**What you should do**
Output every record word for word, minus the pictures.

**Available data**
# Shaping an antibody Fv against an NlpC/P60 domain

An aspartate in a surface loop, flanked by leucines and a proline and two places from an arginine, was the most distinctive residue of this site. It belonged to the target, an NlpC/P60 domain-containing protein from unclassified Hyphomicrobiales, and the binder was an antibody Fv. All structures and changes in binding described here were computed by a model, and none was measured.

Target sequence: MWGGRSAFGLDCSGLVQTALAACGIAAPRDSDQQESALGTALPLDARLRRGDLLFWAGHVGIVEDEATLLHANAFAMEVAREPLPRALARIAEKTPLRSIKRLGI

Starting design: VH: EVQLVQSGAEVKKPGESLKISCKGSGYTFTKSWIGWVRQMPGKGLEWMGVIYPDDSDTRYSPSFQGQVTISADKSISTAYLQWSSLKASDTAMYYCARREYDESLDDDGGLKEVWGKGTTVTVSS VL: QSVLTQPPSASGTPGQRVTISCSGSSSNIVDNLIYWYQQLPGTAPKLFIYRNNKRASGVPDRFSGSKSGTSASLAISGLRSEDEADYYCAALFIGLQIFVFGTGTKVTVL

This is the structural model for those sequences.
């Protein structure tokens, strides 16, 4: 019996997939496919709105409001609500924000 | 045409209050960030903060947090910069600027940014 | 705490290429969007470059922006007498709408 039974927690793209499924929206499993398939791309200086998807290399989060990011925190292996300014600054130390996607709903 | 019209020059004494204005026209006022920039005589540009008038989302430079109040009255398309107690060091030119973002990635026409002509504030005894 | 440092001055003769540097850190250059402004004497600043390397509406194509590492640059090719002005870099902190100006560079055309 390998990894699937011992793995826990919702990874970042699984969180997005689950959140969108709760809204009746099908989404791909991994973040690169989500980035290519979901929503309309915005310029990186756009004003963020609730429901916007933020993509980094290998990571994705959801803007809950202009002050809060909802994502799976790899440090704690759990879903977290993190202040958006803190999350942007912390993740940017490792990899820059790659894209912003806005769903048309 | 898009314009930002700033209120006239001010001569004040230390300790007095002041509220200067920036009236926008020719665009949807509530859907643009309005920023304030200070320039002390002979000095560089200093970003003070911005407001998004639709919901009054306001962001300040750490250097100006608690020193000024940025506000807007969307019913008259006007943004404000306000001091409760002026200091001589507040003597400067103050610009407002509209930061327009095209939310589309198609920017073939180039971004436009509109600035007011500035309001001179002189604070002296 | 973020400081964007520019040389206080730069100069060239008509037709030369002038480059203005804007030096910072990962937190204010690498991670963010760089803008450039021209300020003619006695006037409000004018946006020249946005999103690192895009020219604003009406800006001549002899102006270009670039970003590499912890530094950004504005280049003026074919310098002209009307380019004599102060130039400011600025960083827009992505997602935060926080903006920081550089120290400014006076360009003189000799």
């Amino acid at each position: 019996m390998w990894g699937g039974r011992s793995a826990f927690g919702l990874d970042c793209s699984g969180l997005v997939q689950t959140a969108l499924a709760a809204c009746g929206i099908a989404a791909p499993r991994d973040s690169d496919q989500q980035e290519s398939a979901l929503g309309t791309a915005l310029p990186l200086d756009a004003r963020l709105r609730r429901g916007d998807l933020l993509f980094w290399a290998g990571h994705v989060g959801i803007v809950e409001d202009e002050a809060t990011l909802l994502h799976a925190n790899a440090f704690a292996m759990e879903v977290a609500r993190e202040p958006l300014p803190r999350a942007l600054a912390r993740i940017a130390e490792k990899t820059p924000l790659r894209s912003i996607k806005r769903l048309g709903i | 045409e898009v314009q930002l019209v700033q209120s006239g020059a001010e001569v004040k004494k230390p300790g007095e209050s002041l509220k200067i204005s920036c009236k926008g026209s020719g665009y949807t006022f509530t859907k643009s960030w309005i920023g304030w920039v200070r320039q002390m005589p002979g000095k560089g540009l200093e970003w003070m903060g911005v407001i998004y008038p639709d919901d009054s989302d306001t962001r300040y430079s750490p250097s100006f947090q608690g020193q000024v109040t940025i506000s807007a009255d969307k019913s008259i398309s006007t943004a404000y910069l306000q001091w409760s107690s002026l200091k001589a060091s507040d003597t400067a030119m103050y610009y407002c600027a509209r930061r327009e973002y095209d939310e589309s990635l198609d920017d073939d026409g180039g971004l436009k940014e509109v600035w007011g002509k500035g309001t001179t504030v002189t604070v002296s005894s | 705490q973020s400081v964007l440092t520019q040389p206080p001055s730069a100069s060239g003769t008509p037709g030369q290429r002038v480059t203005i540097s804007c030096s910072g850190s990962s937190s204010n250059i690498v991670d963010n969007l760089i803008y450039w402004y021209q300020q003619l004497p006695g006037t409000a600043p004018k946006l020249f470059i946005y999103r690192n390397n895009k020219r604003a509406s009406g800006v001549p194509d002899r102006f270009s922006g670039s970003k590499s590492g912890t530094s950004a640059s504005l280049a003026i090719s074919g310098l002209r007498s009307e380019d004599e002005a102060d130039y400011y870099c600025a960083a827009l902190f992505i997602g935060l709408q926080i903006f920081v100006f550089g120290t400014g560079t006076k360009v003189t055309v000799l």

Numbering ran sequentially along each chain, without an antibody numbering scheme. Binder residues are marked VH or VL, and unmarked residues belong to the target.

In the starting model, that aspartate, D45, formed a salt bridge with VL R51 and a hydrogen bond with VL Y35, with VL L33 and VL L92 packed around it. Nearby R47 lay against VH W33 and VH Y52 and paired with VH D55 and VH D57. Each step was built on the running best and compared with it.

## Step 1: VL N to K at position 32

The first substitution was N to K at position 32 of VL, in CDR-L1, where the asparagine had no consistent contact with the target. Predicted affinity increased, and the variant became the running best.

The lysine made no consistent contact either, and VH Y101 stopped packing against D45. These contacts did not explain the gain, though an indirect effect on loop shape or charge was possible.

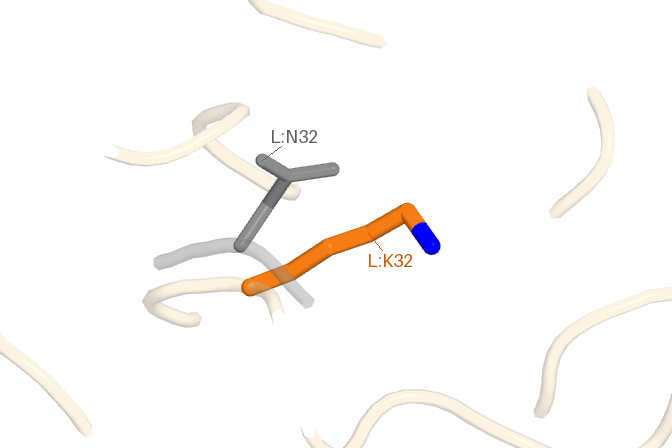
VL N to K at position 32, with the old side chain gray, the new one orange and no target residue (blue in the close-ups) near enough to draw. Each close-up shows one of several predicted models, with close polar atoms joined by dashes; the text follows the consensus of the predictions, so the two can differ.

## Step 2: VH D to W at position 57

**Written response**
# Shaping an antibody Fv against an NlpC/P60 domain

An aspartate in a surface loop, flanked by leucines and a proline and two places from an arginine, was the most distinctive residue of this site. It belonged to the target, an NlpC/P60 domain-containing protein from unclassified Hyphomicrobiales, and the binder was an antibody Fv. All structures and changes in binding described here were computed by a model, and none was measured.

Target sequence: MWGGRSAFGLDCSGLVQTALAACGIAAPRDSDQQESALGTALPLDARLRRGDLLFWAGHVGIVEDEATLLHANAFAMEVAREPLPRALARIAEKTPLRSIKRLGI

Starting design: VH: EVQLVQSGAEVKKPGESLKISCKGSGYTFTKSWIGWVRQMPGKGLEWMGVIYPDDSDTRYSPSFQGQVTISADKSISTAYLQWSSLKASDTAMYYCARREYDESLDDDGGLKEVWGKGTTVTVSS VL: QSVLTQPPSASGTPGQRVTISCSGSSSNIVDNLIYWYQQLPGTAPKLFIYRNNKRASGVPDRFSGSKSGTSASLAISGLRSEDEADYYCAALFIGLQIFVFGTGTKVTVL

This is the structural model for those sequences.
């Protein structure tokens, strides 16, 4: 019996997939496919709105409001609500924000 | 045409209050960030903060947090910069600027940014 | 705490290429969007470059922006007498709408 039974927690793209499924929206499993398939791309200086998807290399989060990011925190292996300014600054130390996607709903 | 019209020059004494204005026209006022920039005589540009008038989302430079109040009255398309107690060091030119973002990635026409002509504030005894 | 440092001055003769540097850190250059402004004497600043390397509406194509590492640059090719002005870099902190100006560079055309 390998990894699937011992793995826990919702990874970042699984969180997005689950959140969108709760809204009746099908989404791909991994973040690169989500980035290519979901929503309309915005310029990186756009004003963020609730429901916007933020993509980094290998990571994705959801803007809950202009002050809060909802994502799976790899440090704690759990879903977290993190202040958006803190999350942007912390993740940017490792990899820059790659894209912003806005769903048309 | 898009314009930002700033209120006239001010001569004040230390300790007095002041509220200067920036009236926008020719665009949807509530859907643009309005920023304030200070320039002390002979000095560089200093970003003070911005407001998004639709919901009054306001962001300040750490250097100006608690020193000024940025506000807007969307019913008259006007943004404000306000001091409760002026200091001589507040003597400067103050610009407002509209930061327009095209939310589309198609920017073939180039971004436009509109600035007011500035309001001179002189604070002296 | 973020400081964007520019040389206080730069100069060239008509037709030369002038480059203005804007030096910072990962937190204010690498991670963010760089803008450039021209300020003619006695006037409000004018946006020249946005999103690192895009020219604003009406800006001549002899102006270009670039970003590499912890530094950004504005280049003026074919310098002209009307380019004599102060130039400011600025960083827009992505997602935060926080903006920081550089120290400014006076360009003189000799």
């Amino acid at each position: 019996m390998w990894g699937g039974r011992s793995a826990f927690g919702l990874d970042c793209s699984g969180l997005v997939q689950t959140a969108l499924a709760a809204c009746g929206i099908a989404a791909p499993r991994d973040s690169d496919q989500q980035e290519s398939a979901l929503g309309t791309a915005l310029p990186l200086d756009a004003r963020l709105r609730r429901g916007d998807l933020l993509f980094w290399a290998g990571h994705v989060g959801i803007v809950e409001d202009e002050a809060t990011l909802l994502h799976a925190n790899a440090f704690a292996m759990e879903v977290a609500r993190e202040p958006l300014p803190r999350a942007l600054a912390r993740i940017a130390e490792k990899t820059p924000l790659r894209s912003i996607k806005r769903l048309g709903i | 045409e898009v314009q930002l019209v700033q209120s006239g020059a001010e001569v004040k004494k230390p300790g007095e209050s002041l509220k200067i204005s920036c009236k926008g026209s020719g665009y949807t006022f509530t859907k643009s960030w309005i920023g304030w920039v200070r320039q002390m005589p002979g000095k560089g540009l200093e970003w003070m903060g911005v407001i998004y008038p639709d919901d009054s989302d306001t962001r300040y430079s750490p250097s100006f947090q608690g020193q000024v109040t940025i506000s807007a009255d969307k019913s008259i398309s006007t943004a404000y910069l306000q001091w409760s107690s002026l200091k001589a060091s507040d003597t400067a030119m103050y610009y407002c600027a509209r930061r327009e973002y095209d939310e589309s990635l198609d920017d073939d026409g180039g971004l436009k940014e509109v600035w007011g002509k500035g309001t001179t504030v002189t604070v002296s005894s | 705490q973020s400081v964007l440092t520019q040389p206080p001055s730069a100069s060239g003769t008509p037709g030369q290429r002038v480059t203005i540097s804007c030096s910072g850190s990962s937190s204010n250059i690498v991670d963010n969007l760089i803008y450039w402004y021209q300020q003619l004497p006695g006037t409000a600043p004018k946006l020249f470059i946005y999103r690192n390397n895009k020219r604003a509406s009406g800006v001549p194509d002899r102006f270009s922006g670039s970003k590499s590492g912890t530094s950004a640059s504005l280049a003026i090719s074919g310098l002209r007498s009307e380019d004599e002005a102060d130039y400011y870099c600025a960083a827009l902190f992505i997602g935060l709408q926080i903006f920081v100006f550089g120290t400014g560079t006076k360009v003189t055309v000799l």

Numbering ran sequentially along each chain, without an antibody numbering scheme. Binder residues are marked VH or VL, and unmarked residues belong to the target.

In the starting model, that aspartate, D45, formed a salt bridge with VL R51 and a hydrogen bond with VL Y35, with VL L33 and VL L92 packed around it. Nearby R47 lay against VH W33 and VH Y52 and paired with VH D55 and VH D57. Each step was built on the running best and compared with it.

## Step 1: VL N to K at position 32

The first substitution was N to K at position 32 of VL, in CDR-L1, where the asparagine had no consistent contact with the target. Predicted affinity increased, and the variant became the running best.

The lysine made no consistent contact either, and VH Y101 stopped packing against D45. These contacts did not explain the gain, though an indirect effect on loop shape or charge was possible.

VL N to K at position 32, with the old side chain gray, the new one orange and no target residue (blue in the close-ups) near enough to draw. Each close-up shows one of several predicted models, with close polar atoms joined by dashes; the text follows the consensus of the predictions, so the two can differ.

## Step 2: VH D to W at position 57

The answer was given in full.